Side Confirmation from Prediction Markets and Tokenized Metals
However, from the performance of other on-chain sectors, overall risk appetite has not experienced a systemic collapse. Data from DefiLlama indicates that the prediction market Opinion has accumulated a trading volume of over $10 billion within about 55 days of its launch, maintaining high-frequency betting and capital inflows and outflows even in an environment of regulatory and macro headwinds, indicating that a type of capital "willing to bear volatility for higher returns" remains active. At the same time, the exchange WEEX has launched spot trading for the tokenized silver product SLVON, providing a programmable trading vehicle for precious metals, connecting traditional safe-haven assets with crypto-native liquidity pools. Combining these side data, it can be seen that the current situation is not a complete halt in risk appetite, but rather a diffusion process from "single bets on Bitcoin" to "multi-asset portfolio allocations": some funds seek high-odds opportunities through prediction markets, while others use tokenized silver, on-chain gold, and other tools to embed hedging logic into the crypto ecosystem, achieving dynamic balance across assets and narratives.
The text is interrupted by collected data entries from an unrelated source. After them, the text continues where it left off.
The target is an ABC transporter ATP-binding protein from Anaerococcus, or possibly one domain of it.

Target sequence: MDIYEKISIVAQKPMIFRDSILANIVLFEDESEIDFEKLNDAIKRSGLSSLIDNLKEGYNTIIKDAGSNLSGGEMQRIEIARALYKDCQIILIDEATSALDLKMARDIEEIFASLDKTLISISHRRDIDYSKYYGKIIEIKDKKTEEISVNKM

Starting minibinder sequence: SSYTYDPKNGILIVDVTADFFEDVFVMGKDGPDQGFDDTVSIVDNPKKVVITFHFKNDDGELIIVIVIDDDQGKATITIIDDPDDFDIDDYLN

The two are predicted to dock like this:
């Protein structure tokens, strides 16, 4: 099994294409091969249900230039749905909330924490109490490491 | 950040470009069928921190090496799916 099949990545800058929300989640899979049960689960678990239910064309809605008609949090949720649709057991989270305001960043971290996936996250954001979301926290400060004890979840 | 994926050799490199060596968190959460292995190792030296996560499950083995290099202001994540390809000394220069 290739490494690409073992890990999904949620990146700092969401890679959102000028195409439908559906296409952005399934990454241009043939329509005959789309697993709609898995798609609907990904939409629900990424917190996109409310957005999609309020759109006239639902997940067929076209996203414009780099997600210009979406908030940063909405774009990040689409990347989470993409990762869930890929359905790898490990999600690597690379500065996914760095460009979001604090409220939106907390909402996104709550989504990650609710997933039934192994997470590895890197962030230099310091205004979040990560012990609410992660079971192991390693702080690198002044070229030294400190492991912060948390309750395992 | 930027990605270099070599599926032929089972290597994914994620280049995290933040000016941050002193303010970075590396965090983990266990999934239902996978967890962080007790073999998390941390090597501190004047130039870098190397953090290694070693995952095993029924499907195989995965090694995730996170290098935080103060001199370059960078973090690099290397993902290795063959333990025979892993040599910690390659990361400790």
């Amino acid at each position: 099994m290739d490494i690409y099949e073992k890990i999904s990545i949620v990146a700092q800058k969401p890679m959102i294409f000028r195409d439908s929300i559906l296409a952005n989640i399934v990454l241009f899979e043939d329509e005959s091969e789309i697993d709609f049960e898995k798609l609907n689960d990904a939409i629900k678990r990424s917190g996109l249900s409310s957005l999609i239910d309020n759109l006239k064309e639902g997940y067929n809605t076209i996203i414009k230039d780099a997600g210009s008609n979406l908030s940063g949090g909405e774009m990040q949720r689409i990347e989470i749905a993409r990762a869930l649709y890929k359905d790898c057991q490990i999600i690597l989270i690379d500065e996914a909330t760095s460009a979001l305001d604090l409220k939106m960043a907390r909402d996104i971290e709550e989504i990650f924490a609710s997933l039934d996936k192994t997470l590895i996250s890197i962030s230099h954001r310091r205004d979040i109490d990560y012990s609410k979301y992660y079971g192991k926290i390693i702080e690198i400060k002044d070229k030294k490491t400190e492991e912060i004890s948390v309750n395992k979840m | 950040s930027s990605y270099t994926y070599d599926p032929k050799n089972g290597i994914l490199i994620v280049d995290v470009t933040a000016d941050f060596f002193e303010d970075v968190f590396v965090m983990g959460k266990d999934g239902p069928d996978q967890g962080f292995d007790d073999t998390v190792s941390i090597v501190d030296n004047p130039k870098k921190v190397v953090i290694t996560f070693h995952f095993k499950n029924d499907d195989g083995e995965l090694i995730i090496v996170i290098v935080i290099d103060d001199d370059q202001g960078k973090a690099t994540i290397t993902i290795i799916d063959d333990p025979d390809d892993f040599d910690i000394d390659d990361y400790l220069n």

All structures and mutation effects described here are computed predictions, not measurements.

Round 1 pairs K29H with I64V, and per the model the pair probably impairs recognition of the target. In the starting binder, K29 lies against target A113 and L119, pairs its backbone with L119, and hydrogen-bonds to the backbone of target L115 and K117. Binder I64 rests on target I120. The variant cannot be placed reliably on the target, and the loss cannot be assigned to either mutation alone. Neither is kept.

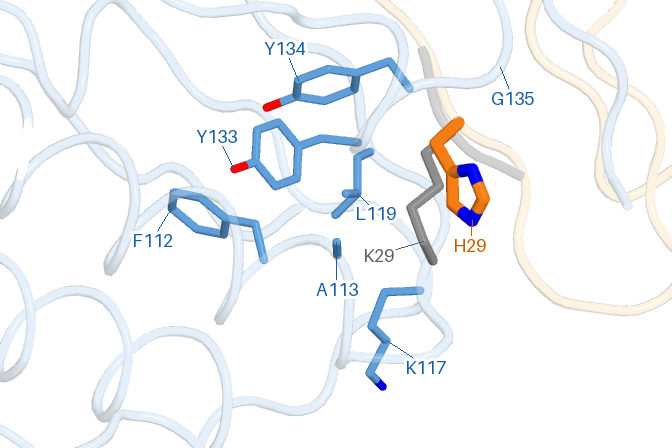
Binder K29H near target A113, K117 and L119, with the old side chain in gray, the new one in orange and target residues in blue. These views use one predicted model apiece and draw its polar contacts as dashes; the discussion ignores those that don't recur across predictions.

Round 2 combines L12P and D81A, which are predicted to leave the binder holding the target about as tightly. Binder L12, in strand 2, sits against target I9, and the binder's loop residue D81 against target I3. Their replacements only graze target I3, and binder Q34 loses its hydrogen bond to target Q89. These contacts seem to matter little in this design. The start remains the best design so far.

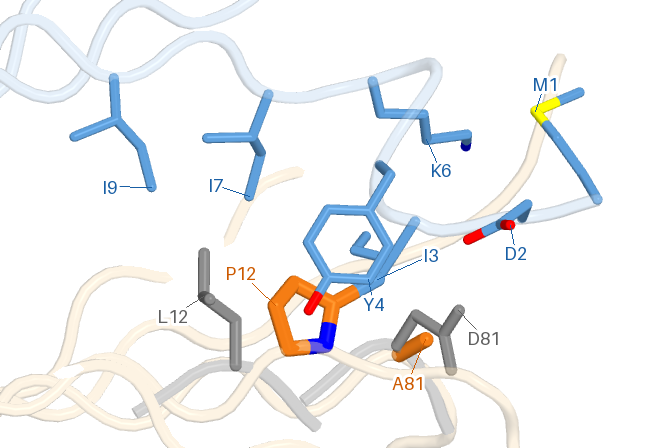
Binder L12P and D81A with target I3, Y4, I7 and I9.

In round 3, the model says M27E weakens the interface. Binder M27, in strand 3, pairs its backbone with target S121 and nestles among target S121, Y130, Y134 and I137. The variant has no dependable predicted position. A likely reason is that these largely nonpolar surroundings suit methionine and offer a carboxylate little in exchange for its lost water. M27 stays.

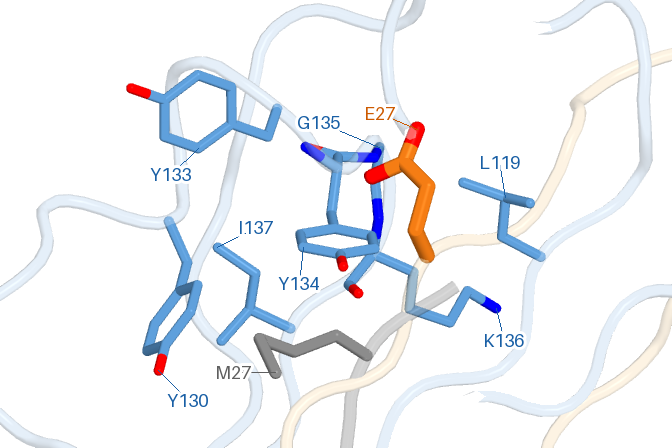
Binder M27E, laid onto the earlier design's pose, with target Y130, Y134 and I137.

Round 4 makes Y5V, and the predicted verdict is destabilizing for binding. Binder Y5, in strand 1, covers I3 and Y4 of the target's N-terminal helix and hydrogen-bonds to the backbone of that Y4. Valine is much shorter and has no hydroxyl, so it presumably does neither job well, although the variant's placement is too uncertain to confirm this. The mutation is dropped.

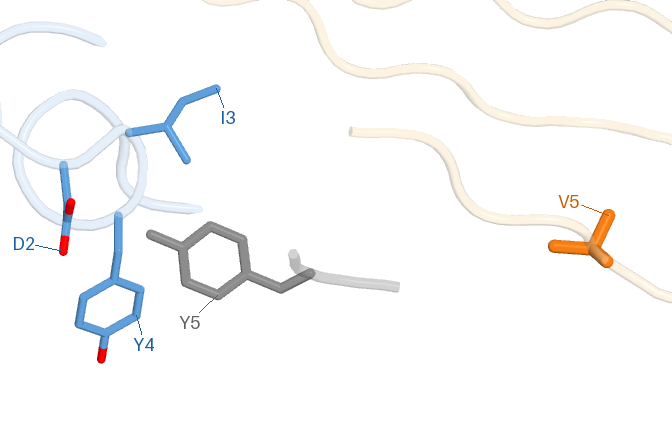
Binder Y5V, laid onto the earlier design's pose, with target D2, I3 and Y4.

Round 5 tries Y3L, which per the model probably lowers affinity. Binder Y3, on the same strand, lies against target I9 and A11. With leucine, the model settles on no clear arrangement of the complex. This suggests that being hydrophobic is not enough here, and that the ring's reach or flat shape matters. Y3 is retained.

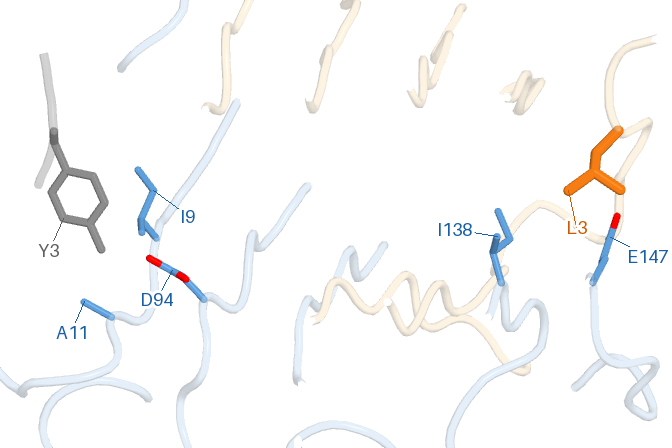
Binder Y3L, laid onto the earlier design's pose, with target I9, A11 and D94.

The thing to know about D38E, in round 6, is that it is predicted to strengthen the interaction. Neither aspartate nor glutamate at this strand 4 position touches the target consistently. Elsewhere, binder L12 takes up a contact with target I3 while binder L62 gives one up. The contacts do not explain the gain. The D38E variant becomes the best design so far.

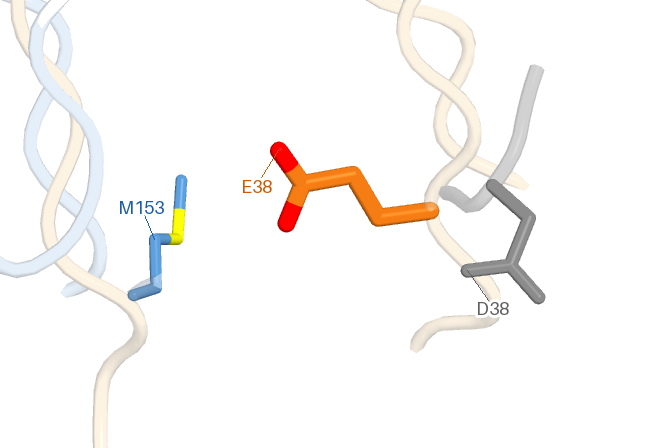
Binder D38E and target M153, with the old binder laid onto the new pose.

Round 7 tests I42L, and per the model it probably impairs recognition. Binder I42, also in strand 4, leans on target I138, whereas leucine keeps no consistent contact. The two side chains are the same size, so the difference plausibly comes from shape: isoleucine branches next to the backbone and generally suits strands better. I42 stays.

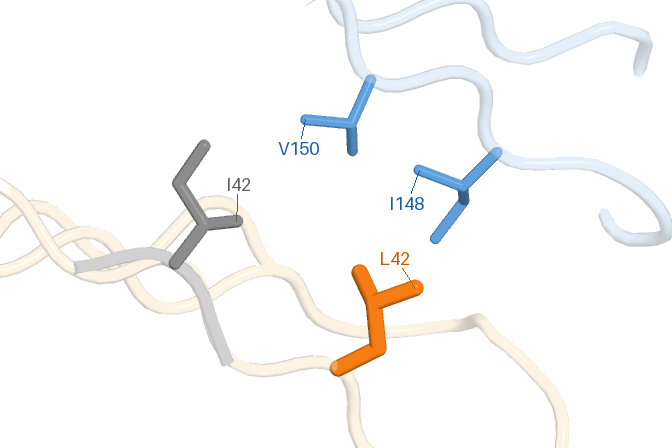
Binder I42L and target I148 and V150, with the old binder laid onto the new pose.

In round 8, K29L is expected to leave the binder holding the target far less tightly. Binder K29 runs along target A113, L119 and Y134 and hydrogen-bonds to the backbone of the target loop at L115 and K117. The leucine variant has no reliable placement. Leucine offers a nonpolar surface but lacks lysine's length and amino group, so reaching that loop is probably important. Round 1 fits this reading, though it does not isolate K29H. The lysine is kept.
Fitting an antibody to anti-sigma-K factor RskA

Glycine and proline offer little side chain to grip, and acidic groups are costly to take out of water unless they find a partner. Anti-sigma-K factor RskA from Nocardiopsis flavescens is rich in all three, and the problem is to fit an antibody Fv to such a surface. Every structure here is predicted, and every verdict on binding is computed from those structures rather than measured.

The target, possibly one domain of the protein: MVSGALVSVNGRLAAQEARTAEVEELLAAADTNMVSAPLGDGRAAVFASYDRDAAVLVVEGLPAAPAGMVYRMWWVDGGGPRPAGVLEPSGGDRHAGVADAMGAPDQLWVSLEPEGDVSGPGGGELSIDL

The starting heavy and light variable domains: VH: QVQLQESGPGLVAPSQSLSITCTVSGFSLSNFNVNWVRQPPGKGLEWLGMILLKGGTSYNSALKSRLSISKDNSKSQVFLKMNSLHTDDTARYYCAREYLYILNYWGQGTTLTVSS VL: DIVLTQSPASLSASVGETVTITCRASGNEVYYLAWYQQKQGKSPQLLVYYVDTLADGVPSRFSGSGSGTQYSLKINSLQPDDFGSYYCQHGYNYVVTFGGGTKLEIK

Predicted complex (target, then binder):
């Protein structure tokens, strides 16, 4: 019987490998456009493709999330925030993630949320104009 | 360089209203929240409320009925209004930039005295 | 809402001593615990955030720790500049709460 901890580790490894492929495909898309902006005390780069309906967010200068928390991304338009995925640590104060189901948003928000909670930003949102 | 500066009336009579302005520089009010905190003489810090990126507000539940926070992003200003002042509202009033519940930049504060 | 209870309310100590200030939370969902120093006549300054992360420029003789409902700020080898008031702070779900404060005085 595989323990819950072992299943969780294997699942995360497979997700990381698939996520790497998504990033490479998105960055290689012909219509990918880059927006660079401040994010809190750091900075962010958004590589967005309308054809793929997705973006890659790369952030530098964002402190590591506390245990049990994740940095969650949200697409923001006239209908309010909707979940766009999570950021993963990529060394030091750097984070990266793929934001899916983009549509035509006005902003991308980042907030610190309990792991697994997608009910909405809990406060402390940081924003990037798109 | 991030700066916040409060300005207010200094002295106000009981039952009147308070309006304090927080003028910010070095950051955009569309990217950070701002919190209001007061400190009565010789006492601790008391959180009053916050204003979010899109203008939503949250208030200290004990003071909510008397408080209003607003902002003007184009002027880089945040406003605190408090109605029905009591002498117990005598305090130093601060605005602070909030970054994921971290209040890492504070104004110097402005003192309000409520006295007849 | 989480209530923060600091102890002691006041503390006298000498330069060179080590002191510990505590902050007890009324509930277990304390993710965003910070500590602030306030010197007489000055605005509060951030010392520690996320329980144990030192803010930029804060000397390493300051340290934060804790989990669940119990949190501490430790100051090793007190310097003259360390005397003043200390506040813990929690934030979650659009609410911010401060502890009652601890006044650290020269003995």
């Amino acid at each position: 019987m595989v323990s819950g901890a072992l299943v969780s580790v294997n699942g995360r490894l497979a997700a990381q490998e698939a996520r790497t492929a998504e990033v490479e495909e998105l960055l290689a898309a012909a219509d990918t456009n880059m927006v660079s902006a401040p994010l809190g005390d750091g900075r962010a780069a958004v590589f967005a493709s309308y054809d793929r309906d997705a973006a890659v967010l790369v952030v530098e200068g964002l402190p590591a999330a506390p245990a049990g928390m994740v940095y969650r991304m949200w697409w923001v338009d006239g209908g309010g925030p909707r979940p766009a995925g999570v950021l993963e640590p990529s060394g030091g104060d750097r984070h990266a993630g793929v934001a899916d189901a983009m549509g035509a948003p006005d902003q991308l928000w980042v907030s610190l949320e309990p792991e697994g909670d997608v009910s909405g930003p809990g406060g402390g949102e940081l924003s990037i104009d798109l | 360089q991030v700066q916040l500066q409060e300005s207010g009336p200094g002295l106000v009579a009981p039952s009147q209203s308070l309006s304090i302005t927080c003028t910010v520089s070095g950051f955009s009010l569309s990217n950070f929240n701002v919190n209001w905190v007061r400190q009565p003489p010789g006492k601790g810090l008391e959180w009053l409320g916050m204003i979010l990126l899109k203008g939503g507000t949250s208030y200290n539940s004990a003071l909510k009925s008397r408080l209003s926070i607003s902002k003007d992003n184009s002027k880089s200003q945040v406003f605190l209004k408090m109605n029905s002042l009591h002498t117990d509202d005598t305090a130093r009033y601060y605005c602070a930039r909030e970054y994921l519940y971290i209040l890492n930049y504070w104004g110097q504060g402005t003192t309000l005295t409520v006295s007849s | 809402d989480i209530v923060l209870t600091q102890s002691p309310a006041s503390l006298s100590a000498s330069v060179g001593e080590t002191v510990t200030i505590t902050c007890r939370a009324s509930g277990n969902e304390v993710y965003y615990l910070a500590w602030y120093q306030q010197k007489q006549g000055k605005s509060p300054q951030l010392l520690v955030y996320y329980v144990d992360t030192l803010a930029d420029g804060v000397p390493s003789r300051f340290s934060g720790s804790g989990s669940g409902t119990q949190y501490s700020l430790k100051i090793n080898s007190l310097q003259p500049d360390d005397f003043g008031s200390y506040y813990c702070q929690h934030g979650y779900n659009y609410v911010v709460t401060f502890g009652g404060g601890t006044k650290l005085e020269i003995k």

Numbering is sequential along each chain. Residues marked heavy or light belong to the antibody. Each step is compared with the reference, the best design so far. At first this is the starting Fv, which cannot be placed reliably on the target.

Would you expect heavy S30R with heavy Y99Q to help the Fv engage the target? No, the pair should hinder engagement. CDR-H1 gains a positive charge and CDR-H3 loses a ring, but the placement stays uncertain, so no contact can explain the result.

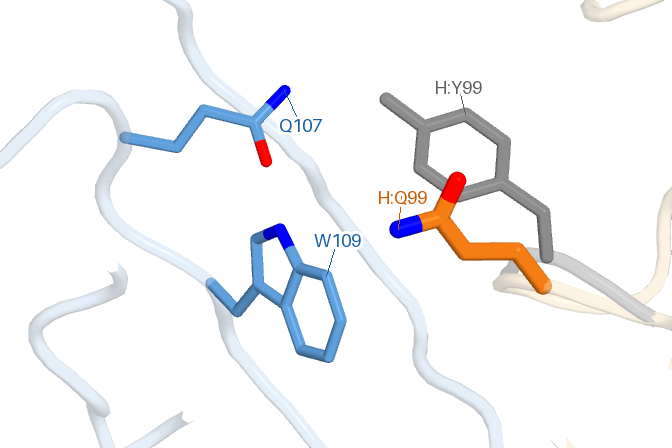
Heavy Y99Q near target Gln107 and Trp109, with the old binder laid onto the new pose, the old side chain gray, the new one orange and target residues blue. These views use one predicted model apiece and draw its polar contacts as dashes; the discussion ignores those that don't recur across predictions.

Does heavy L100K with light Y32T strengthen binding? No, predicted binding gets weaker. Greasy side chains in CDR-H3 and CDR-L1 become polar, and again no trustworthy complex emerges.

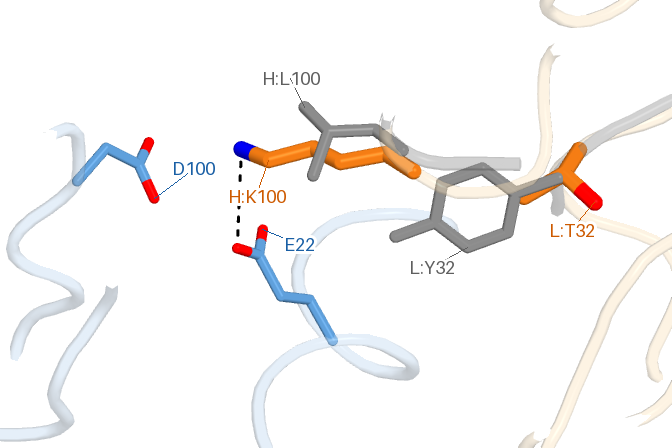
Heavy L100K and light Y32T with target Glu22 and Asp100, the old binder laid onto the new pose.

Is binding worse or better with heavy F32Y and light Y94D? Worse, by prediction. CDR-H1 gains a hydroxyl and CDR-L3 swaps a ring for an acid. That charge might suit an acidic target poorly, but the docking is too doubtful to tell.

Repricing Logic of Chips Under Unrealized Loss Pressure
Observing the unrealized loss ratio, counter-trend accumulation behavior, and the relative strength of precious metals together, it can be inferred that the current stage is closer to a "mid-cycle adjustment range," rather than the extreme panic capitulation state seen at historical bottoms: the 30% of chips at a loss brings some selling pressure, but the continuous absorption of 1,600 BTC by new Binance addresses indicates that there are still funds choosing to make long-term layouts during the volatility period. At the same time, the decline in the Bitcoin ratio relative to silver and gold has also increased the weight of safe-haven assets in the portfolio, causing Bitcoin to undergo a repricing of relative valuation within a multi-asset framework. What needs to be watched going forward is that if prices continue to decline and the area of unrealized losses expands further, it may trigger chain reactions such as leveraged liquidations and passive reductions of pledged assets, amplifying short-term selling pressure; however, once the weak hands clear out and the strong hands accumulate, the concentration of chips often provides fuel for the next round of reflexive upward movement. It is important to emphasize that the specific profit levels of long-term holders and the precise comparison of the current loss range with historical extremes still await updates from authoritative institutions like Glassnode. At this stage, no specific predictions are made regarding the depth of losses or the timing of price turning points. A more reasonable approach is to dynamically monitor the unrealized loss ratio, institutional address behavior, and cross-asset ratios to track the rhythm changes of this chip repricing.